Wednesday, December 27, 2017

Lonely... 

Loneliness is such a horrible feeling.  Nothing hurts my heart more than seeing a child without someone to play with or hearing that one of my students feels excluded.  That feeling of being left out only gets worse with age.

Did you know it is possible to feel incredible loneliness even when you are in a relationship?  I recently read that the feeling of being cut off in a relationship, left out, left behind is the leading reason women divorce their husbands.  Even if you talk every day, if all you ever talk about is who is picking up the kids, what is for dinner and did the bills get paid, that overwhelming crushing loneliness becomes too much for a heart to handle.  But the fear of that loneliness getting even worse by being alone keeps thousands of people, probably hundreds of thousands of people, in shitty relationships all around the world.  I guess a little loneliness is better than admitting you are really and truly alone.
This time of year is a terrible time of year to feel alone.  If you have any kind of social media presence you see happy couples together and families cuddling everywhere you turn.  People don’t do it to be cruel, they are sharing their joy which is what social media is for!  But for those who are alone, it can seem that everyone is loved and has a special someone except you.
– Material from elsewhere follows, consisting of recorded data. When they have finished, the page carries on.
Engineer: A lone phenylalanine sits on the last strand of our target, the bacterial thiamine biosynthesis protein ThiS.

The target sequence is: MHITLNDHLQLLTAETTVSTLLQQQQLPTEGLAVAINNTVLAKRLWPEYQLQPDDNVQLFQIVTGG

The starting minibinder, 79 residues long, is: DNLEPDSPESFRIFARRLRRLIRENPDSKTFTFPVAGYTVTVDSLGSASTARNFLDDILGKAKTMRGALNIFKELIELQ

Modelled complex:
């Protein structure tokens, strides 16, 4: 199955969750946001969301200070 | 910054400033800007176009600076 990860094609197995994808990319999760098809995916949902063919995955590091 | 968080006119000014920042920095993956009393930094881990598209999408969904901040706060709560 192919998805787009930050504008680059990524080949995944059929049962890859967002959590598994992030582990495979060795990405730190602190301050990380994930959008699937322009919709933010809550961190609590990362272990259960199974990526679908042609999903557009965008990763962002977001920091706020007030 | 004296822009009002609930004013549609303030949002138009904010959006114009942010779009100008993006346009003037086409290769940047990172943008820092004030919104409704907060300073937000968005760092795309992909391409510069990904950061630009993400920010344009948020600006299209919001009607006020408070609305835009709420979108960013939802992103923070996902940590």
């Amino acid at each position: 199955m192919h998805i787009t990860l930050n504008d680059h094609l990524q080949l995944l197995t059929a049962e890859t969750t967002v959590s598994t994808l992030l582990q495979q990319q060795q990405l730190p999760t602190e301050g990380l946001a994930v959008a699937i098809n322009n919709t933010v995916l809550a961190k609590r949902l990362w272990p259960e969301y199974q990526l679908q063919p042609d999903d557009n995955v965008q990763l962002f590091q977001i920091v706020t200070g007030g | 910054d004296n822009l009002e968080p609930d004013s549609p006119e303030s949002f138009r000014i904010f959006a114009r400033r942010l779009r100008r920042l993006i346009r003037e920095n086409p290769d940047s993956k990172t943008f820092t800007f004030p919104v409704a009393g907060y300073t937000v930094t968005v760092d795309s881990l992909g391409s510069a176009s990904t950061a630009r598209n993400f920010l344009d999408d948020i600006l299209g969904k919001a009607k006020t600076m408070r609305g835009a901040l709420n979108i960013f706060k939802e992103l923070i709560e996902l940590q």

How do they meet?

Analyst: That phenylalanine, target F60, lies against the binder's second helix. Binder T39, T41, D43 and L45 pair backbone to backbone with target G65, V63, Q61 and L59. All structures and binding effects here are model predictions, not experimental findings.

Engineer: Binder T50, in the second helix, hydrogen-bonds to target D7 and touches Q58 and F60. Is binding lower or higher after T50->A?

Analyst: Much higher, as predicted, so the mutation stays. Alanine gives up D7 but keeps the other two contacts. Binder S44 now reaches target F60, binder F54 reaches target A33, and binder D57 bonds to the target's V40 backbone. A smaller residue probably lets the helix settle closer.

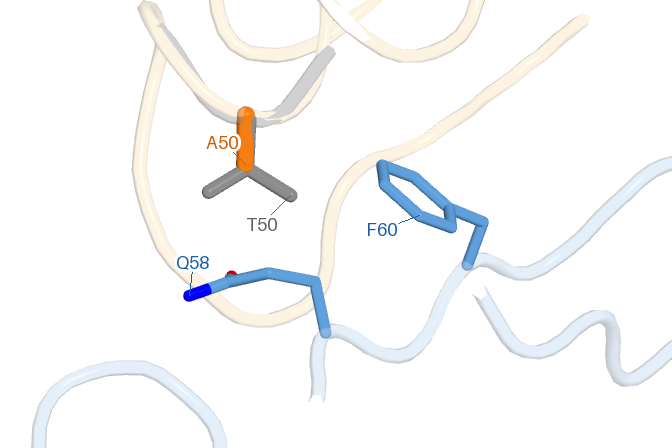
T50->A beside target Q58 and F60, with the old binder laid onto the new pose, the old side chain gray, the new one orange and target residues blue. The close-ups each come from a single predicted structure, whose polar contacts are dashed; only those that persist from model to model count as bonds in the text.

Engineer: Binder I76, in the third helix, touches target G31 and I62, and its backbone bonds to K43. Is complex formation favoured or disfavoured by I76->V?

Nothing drives that point home more than the out of the blue text messages I received last week.  Both were from a couple of nicer guys I met on a dating website nearly two years ago.  Both of them messaged me after so long to ask how I was and if I was still single.  The “I’m married” response was met with radio silence but that isn’t really what got me thinking.  What got me thinking was how sad those two texts made me.  It makes me incredibly sad to think that there are so many people, like these two men, who are wonderful people but are feeling so lonely they message a random person they talked to two years earlier.  One of them had decided two years ago that we lived too far apart to keep chatting. Apparently his loneliness had gotten to the point where a 2 hour drive seemed doable.  And while I had found someone, here was this person that was still feeling so alone that he was going through old contacts hoping to strike up a conversation with someone he had turned down two years earlier. It makes me sad for them. 

Those texts also reminded me how incredibly blessed I am.  I have Tim, my soulmate and someone I can turn to for anything.  I don’t have to do it alone anymore and I don’t have to worry about that lonely feeling.  Which also made me realize how having felt that alone makes a person that much more careful to make sure that those you love never know that empty feeling.  Maybe that’s why we go through that hurt, so that we know how it feels and do our best to make sure our loved ones never feel that way. I would never want any of my friends or family to feel the way I felt so I will do my best to remind them constantly that I need them, appreciate them and love them. 

So.. with that thought, let's reach out to our friends and family.  Let's tell them how much we love them.  Remind them that they aren't alone. Get them out and about, invite them over, ask them for help.  Never let anyone feel alone that isn't.  And while you're at it, maybe let them know you've been there before and there is another side to that loneliness; a learning side and hope for a better after. 

And you know I can't let this topic go without sharing with you another reminder.  Please never forget that you are never alone.  God is always with you.  Sprinkle of Jesus app - download it.  (It was recommended to me by my oldest daughter, which will be shocking to some of you who know how hard Libby fought against me when it comes to organized religion.) The other day this was shared: "If you saw the size of the blessing coming, you would understand the magnitude of the battle you are fighting."  This has been true during so many times of my life.  Be strong, the blessing is just around the corner.